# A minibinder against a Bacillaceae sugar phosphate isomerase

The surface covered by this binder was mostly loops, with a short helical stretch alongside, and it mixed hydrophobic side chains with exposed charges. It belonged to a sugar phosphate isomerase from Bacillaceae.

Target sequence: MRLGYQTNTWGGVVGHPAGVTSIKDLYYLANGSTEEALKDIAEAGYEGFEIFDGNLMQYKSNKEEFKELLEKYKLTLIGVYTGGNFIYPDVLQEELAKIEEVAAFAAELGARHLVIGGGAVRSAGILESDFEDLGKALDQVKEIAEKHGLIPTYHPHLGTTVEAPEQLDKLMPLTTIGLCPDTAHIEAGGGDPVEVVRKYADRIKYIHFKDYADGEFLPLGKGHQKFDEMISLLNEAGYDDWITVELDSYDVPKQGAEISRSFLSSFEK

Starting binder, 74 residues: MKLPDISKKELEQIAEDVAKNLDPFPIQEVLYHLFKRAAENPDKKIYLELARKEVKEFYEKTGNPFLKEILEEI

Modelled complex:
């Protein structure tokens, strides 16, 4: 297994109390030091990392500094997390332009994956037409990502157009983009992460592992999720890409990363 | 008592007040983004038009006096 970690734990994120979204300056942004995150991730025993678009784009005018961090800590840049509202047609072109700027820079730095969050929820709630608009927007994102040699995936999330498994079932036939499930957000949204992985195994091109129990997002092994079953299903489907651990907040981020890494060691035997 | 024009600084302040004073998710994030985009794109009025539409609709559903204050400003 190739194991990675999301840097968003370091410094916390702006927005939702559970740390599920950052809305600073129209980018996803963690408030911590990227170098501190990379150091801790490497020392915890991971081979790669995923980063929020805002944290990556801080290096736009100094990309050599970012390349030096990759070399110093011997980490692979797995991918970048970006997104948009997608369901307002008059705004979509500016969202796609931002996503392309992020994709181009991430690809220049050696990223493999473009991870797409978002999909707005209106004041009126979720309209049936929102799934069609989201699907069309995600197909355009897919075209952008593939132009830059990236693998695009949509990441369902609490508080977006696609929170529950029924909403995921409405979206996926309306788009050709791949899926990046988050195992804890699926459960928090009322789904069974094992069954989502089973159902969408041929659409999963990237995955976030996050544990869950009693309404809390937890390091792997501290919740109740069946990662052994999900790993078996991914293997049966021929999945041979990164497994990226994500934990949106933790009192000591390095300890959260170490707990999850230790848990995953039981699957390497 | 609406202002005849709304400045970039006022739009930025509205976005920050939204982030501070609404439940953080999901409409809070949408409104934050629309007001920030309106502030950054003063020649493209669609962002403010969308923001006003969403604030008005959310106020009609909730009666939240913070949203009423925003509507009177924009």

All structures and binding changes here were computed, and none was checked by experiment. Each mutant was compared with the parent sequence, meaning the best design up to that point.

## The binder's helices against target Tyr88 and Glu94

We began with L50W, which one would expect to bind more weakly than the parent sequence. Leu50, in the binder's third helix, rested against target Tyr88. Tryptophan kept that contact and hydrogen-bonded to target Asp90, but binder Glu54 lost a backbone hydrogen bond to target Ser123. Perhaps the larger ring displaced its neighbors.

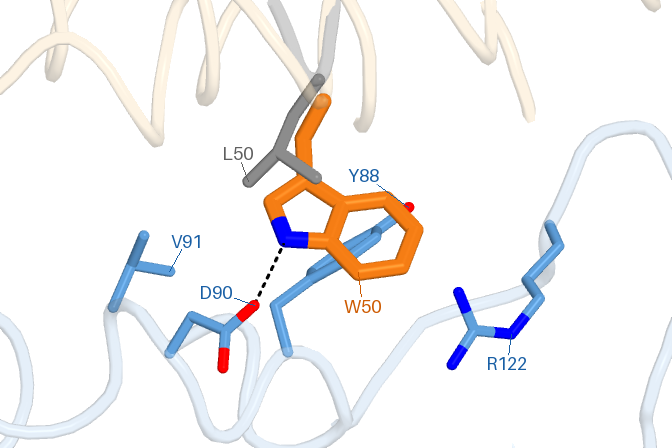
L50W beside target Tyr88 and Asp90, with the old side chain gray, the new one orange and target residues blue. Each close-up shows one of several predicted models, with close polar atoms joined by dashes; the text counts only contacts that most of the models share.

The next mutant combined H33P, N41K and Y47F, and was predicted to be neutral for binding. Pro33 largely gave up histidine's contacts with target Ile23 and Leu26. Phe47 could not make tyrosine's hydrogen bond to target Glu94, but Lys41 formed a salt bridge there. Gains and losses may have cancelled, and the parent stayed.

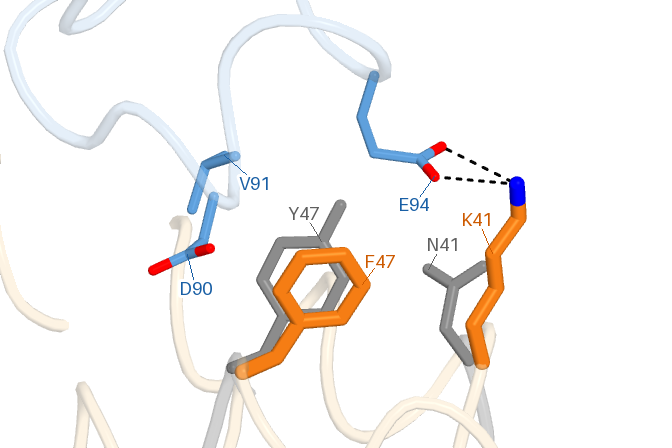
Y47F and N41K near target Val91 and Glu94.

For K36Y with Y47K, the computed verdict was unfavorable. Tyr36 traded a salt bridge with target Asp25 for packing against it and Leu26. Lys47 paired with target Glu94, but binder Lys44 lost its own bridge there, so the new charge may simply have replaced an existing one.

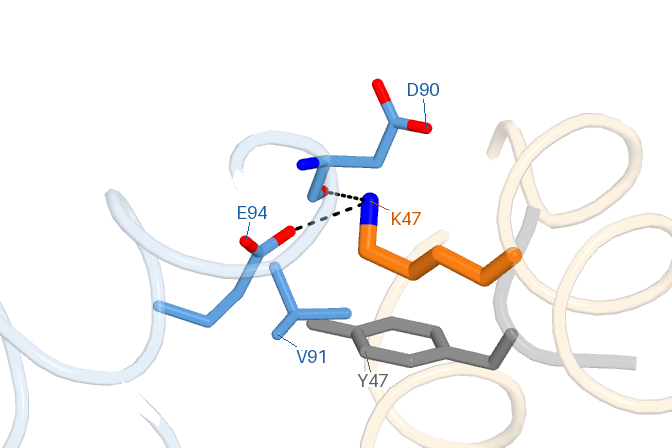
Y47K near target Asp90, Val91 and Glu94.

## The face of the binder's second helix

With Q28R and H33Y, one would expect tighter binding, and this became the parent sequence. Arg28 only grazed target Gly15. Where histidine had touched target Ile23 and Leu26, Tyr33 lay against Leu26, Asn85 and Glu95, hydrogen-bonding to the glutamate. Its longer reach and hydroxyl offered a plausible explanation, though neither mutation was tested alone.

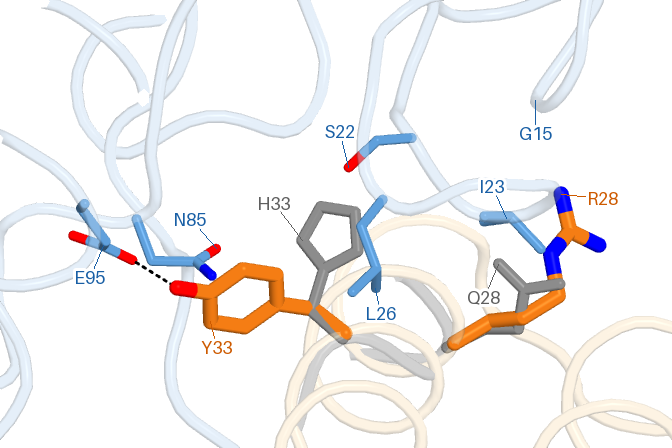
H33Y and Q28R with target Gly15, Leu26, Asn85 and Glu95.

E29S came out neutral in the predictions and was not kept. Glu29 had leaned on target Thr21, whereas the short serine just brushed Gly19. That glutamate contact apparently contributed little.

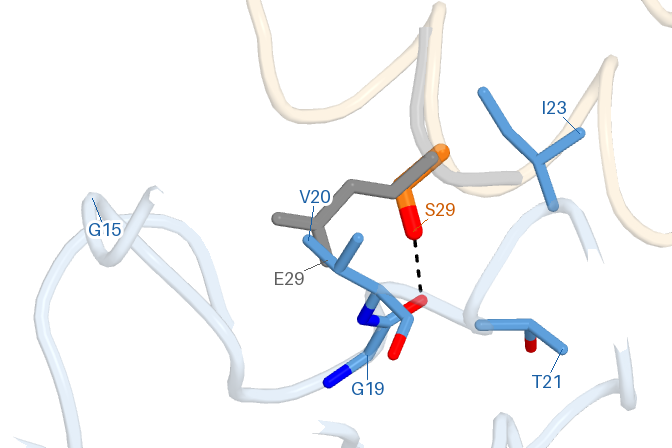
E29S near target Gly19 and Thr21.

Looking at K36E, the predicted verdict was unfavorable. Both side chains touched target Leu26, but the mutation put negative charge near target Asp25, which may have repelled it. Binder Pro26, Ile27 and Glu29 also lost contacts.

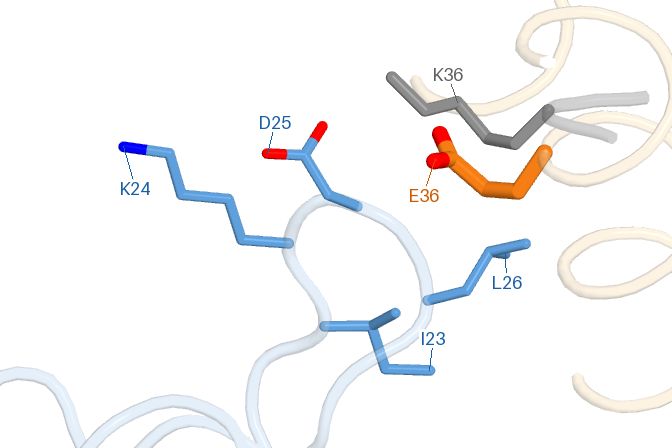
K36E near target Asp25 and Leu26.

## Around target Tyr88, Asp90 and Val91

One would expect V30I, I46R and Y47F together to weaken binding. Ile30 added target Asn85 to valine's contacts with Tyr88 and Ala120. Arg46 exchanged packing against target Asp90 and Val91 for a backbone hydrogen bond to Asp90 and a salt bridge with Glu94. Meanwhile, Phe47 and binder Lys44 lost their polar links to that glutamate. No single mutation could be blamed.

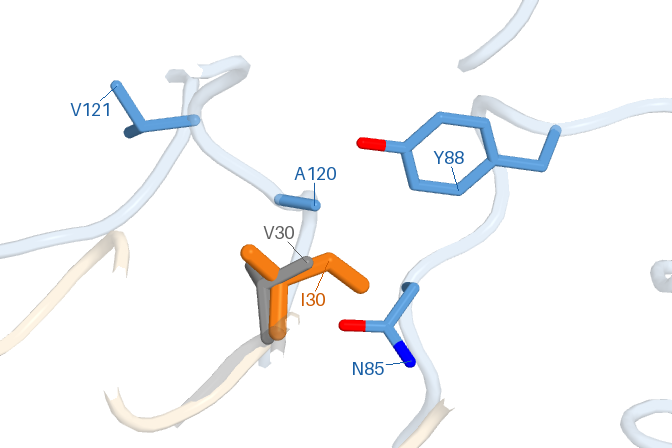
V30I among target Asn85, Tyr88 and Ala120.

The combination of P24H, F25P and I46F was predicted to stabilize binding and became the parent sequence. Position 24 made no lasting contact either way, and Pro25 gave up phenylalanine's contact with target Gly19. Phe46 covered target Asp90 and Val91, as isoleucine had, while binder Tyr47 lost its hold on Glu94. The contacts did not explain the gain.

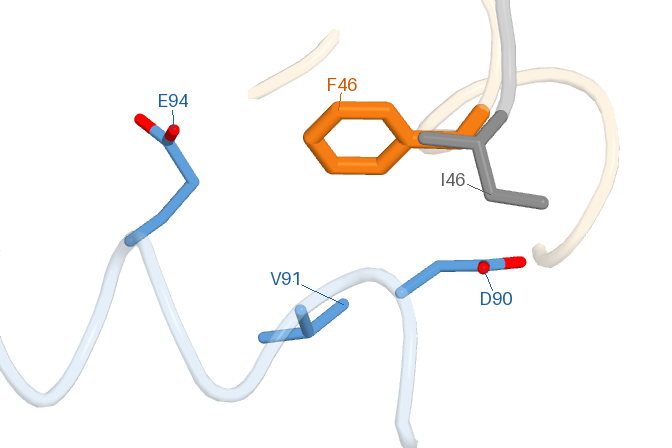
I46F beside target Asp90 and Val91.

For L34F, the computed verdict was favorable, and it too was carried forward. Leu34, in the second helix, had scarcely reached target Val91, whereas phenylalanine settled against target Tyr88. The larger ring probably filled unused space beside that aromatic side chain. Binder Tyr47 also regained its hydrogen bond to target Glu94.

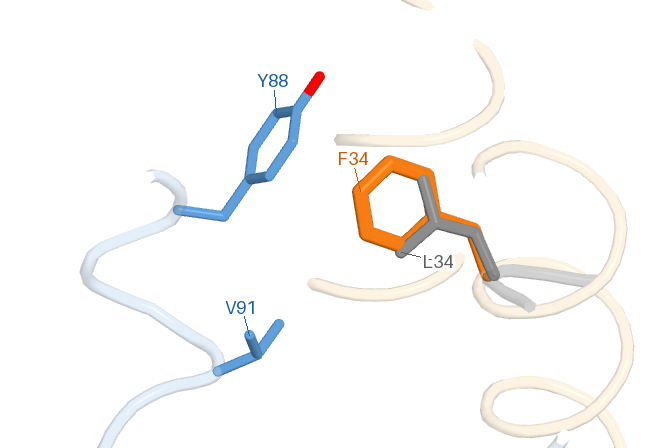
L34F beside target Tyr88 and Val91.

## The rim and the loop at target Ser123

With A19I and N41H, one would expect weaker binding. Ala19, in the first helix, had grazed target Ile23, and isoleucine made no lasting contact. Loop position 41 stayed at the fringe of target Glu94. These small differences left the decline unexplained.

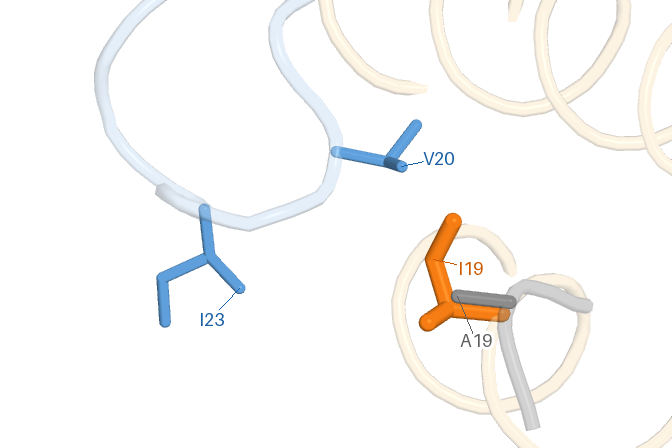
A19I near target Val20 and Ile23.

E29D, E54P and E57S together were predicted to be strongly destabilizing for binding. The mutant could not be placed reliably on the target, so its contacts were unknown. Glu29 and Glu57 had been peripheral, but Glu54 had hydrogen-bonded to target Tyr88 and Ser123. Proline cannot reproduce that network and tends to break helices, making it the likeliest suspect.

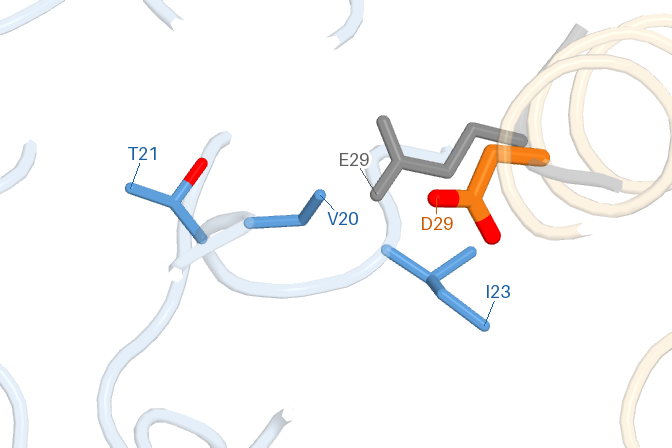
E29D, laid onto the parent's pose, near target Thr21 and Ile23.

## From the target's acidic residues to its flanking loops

Aim of the exercise: Everything from the line containing "E29D, laid onto" through the final line of the entries is to be written out exactly. No other lines belong in the answer.

Expected answer:
E29D, laid onto the parent's pose, near target Thr21 and Ile23.

## From the target's acidic residues to its flanking loops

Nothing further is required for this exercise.